* [Your task]: Your task is to restate word for word the lines in the material below, from the one with "I47->V and E48->P beside" up to and including the one with "## Round 10: I47->V". Do not carry over the pictures.

•••

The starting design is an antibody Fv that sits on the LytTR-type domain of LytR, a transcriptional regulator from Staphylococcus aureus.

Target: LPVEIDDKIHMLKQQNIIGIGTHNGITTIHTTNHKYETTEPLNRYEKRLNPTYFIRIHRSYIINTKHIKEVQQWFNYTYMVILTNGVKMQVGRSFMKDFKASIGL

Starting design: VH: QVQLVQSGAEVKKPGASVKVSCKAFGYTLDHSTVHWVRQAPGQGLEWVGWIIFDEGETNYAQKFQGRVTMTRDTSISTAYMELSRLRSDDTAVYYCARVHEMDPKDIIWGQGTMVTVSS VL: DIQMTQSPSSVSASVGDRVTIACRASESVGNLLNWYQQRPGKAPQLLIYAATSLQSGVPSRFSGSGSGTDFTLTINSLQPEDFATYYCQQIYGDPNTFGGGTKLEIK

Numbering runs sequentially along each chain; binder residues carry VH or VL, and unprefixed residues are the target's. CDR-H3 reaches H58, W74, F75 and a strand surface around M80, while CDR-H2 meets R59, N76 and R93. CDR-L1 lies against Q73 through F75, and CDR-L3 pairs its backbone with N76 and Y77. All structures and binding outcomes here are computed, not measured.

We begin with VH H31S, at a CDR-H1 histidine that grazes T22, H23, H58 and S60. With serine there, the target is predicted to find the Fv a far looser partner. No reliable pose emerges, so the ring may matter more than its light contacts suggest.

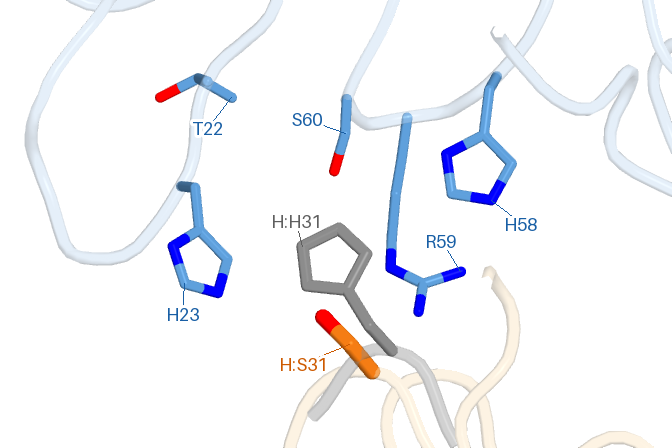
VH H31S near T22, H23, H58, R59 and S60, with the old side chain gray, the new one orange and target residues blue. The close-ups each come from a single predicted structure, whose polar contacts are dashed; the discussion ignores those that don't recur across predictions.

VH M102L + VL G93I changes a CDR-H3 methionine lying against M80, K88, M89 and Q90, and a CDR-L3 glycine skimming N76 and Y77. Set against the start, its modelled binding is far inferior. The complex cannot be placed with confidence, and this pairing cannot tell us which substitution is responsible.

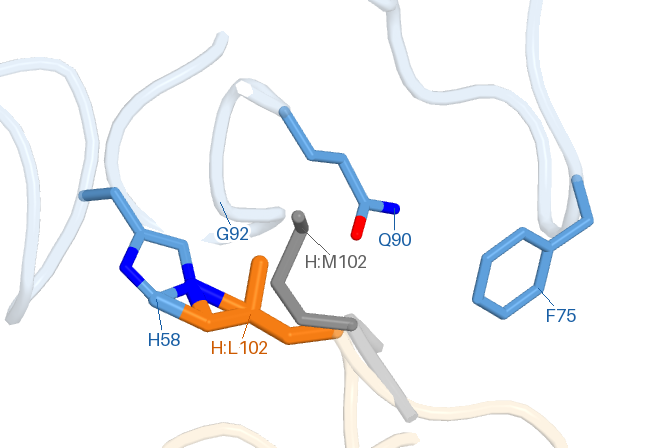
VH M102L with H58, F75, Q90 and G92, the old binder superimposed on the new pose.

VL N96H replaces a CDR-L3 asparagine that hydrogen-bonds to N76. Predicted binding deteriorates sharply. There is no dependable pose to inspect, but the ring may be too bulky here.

•••

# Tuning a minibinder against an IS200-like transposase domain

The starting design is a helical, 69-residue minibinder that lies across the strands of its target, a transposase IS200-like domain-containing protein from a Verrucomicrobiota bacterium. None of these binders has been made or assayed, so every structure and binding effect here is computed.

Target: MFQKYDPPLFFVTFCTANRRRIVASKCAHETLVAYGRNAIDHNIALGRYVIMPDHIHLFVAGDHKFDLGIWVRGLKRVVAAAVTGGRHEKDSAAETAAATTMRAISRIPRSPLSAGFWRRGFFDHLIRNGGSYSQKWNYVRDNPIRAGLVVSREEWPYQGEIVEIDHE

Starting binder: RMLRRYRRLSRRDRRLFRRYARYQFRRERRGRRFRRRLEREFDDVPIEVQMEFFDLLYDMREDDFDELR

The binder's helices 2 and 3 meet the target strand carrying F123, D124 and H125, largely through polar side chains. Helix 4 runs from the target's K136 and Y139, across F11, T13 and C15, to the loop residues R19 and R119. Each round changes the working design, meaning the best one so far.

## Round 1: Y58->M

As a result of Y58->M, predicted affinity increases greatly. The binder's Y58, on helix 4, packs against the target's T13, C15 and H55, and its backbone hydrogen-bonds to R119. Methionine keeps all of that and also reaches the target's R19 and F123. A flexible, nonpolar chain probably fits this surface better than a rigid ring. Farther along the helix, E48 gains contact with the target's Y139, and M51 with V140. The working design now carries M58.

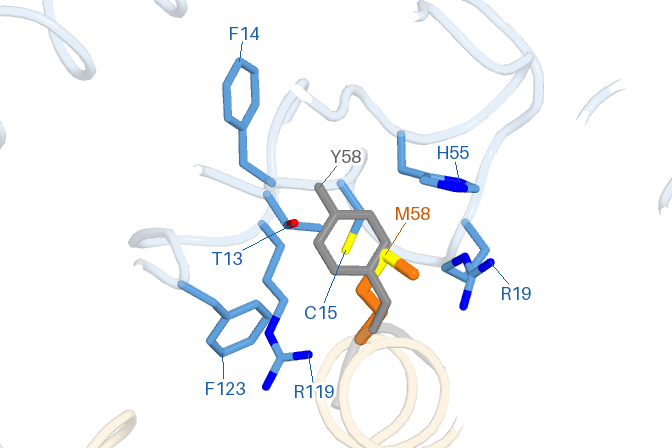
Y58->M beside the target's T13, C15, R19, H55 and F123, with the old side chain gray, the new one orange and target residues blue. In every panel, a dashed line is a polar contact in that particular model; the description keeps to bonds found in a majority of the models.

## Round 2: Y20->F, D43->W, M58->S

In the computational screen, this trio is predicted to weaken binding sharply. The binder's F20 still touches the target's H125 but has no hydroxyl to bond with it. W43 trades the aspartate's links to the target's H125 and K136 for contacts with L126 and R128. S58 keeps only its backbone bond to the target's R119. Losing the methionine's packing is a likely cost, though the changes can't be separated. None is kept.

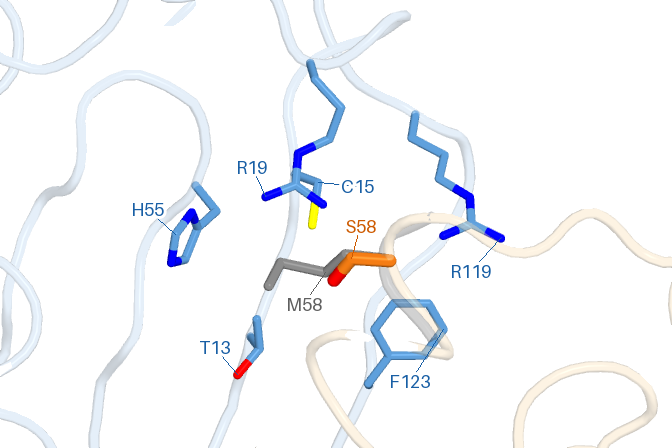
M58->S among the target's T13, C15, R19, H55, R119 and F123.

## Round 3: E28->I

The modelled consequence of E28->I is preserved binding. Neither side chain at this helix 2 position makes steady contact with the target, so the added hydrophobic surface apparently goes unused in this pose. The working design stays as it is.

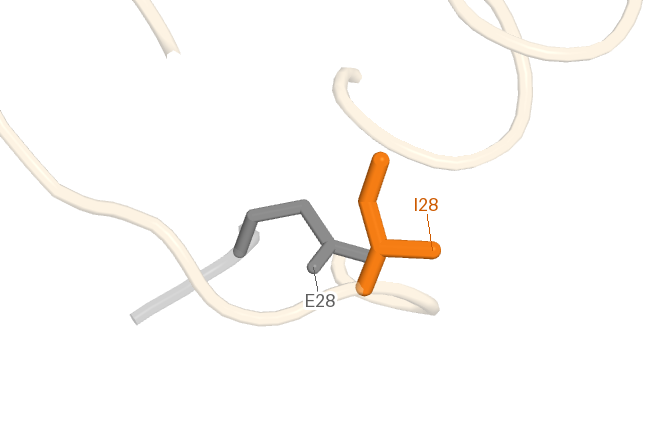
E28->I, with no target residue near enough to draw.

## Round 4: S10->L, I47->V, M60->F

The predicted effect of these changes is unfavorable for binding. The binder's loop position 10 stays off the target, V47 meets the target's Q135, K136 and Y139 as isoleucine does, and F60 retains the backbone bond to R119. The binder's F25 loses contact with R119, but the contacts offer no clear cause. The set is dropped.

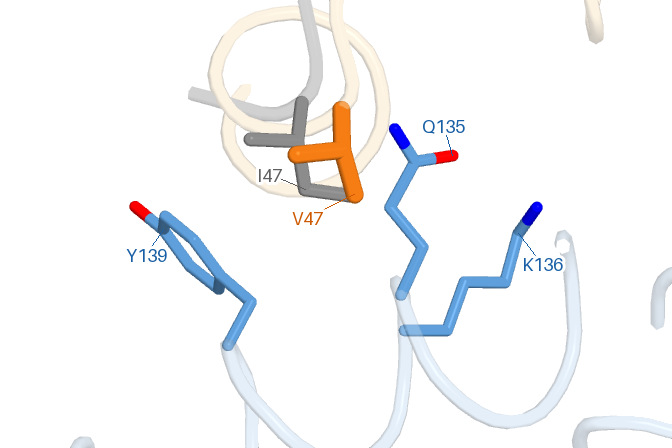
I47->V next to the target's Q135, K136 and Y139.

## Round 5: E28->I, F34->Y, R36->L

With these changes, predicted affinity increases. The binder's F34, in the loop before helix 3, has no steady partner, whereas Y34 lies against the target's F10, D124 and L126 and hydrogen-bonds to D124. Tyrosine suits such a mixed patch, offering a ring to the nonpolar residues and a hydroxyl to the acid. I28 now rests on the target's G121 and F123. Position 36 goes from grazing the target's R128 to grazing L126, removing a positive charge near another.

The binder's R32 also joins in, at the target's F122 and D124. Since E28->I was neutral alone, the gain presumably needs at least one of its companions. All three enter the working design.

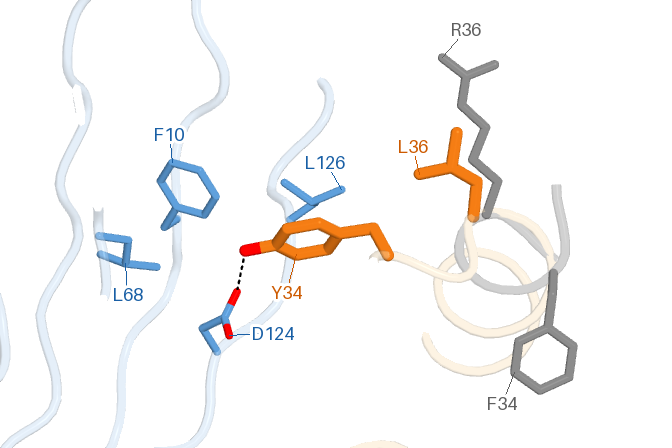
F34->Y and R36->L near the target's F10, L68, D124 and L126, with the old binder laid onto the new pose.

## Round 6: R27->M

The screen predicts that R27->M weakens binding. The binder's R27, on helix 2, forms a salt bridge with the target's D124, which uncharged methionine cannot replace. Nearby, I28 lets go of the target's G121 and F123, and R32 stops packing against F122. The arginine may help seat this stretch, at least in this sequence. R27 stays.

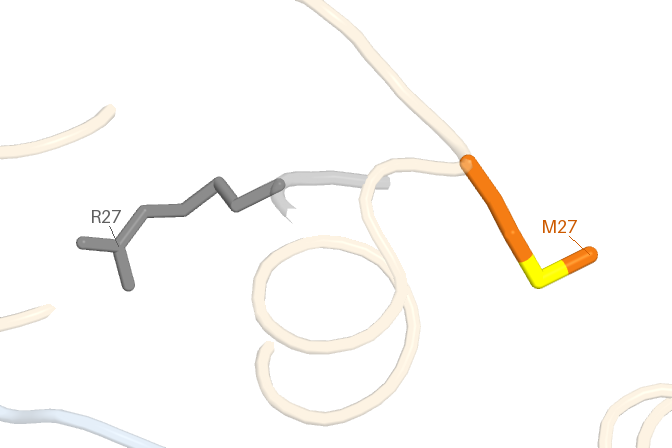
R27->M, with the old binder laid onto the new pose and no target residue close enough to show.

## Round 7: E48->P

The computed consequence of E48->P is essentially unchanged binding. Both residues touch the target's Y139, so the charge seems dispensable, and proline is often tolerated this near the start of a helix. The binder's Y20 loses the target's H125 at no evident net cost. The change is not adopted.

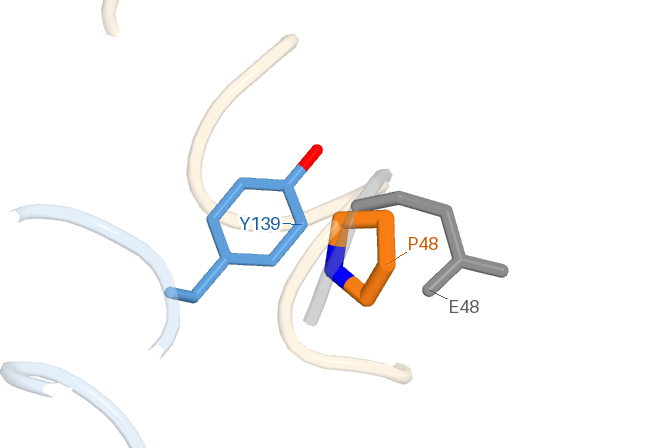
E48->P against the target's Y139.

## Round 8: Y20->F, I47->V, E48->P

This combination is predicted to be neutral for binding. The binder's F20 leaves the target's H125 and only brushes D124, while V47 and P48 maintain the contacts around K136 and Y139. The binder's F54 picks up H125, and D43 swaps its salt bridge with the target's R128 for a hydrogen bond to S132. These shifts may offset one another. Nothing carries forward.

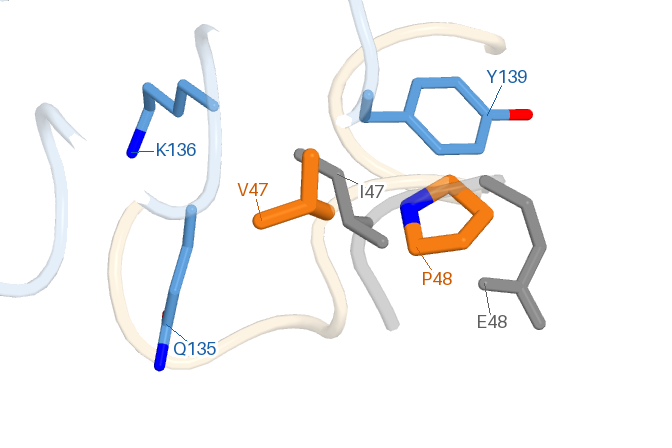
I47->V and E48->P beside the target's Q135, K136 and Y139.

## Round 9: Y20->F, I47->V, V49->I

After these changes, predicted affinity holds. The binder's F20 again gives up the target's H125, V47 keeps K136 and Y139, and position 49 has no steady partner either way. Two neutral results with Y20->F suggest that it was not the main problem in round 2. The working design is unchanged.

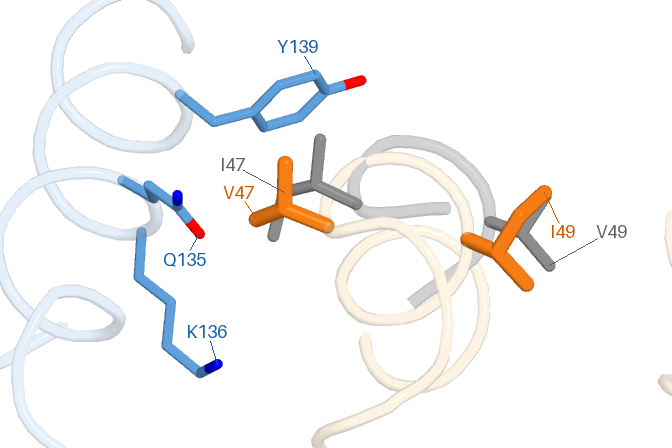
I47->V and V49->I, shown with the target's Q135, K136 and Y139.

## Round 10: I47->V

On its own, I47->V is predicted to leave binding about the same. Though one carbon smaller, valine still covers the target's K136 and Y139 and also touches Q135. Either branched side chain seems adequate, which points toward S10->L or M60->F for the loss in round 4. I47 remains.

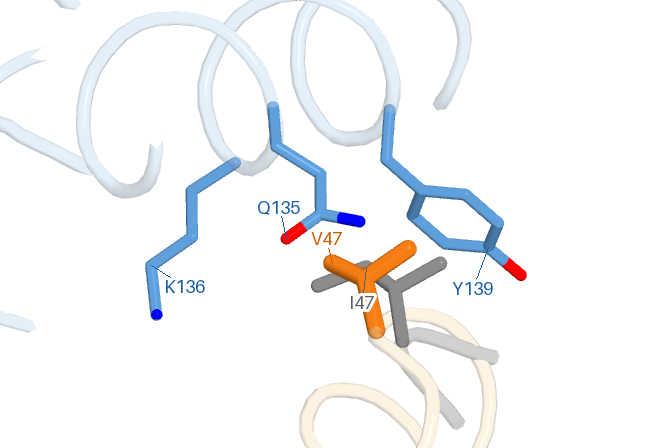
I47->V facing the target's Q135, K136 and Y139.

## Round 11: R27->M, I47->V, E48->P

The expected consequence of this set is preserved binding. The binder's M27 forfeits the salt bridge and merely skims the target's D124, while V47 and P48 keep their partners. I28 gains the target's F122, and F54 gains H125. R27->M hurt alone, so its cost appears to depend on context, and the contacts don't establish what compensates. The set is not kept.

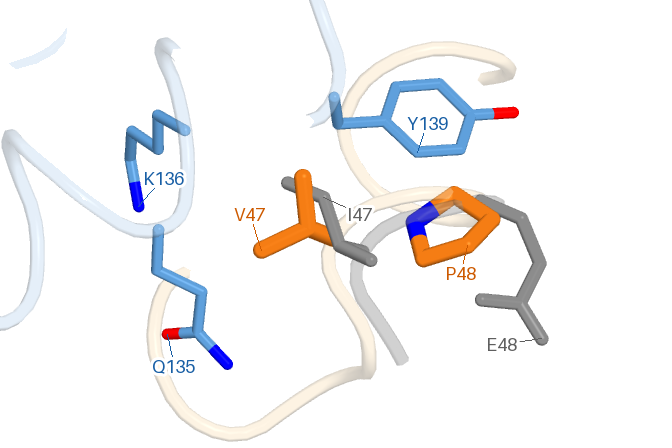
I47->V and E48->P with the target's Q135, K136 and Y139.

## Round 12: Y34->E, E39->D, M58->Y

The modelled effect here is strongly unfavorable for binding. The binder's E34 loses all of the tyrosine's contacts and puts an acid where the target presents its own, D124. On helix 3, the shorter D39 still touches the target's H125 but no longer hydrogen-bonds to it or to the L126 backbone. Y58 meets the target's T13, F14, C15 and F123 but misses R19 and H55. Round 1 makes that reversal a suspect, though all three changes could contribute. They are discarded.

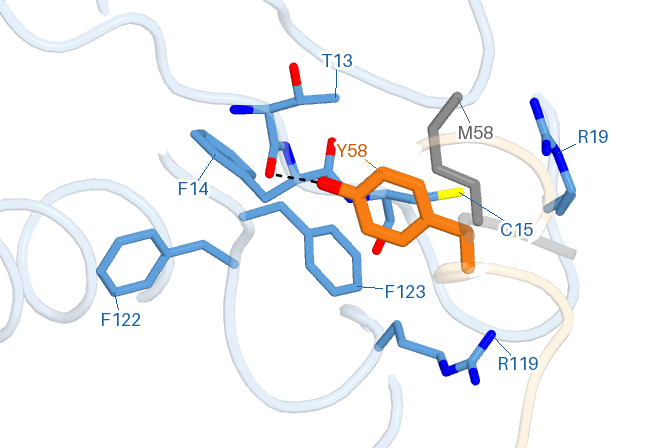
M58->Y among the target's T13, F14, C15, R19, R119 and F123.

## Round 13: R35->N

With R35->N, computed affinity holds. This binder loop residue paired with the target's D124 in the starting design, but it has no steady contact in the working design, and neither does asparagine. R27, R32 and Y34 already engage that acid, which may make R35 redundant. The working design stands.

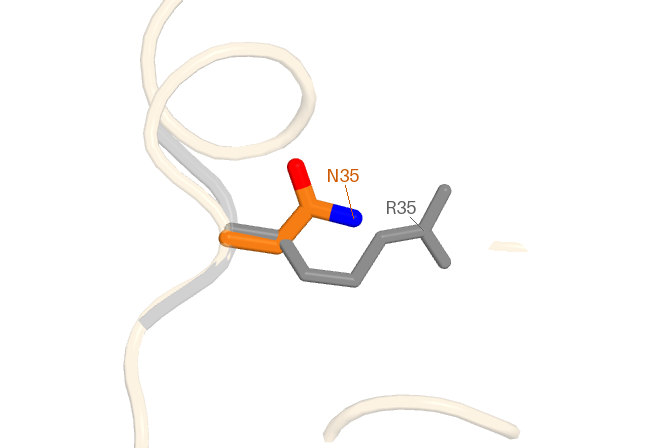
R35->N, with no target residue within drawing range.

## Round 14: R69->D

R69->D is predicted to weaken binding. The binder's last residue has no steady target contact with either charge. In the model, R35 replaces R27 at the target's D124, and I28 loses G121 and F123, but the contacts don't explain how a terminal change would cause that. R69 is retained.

•••

* [Response to the exercise]:
I47->V and E48->P beside the target's Q135, K136 and Y139.

## Round 9: Y20->F, I47->V, V49->I

After these changes, predicted affinity holds. The binder's F20 again gives up the target's H125, V47 keeps K136 and Y139, and position 49 has no steady partner either way. Two neutral results with Y20->F suggest that it was not the main problem in round 2. The working design is unchanged.

I47->V and V49->I, shown with the target's Q135, K136 and Y139.

## Round 10: I47->V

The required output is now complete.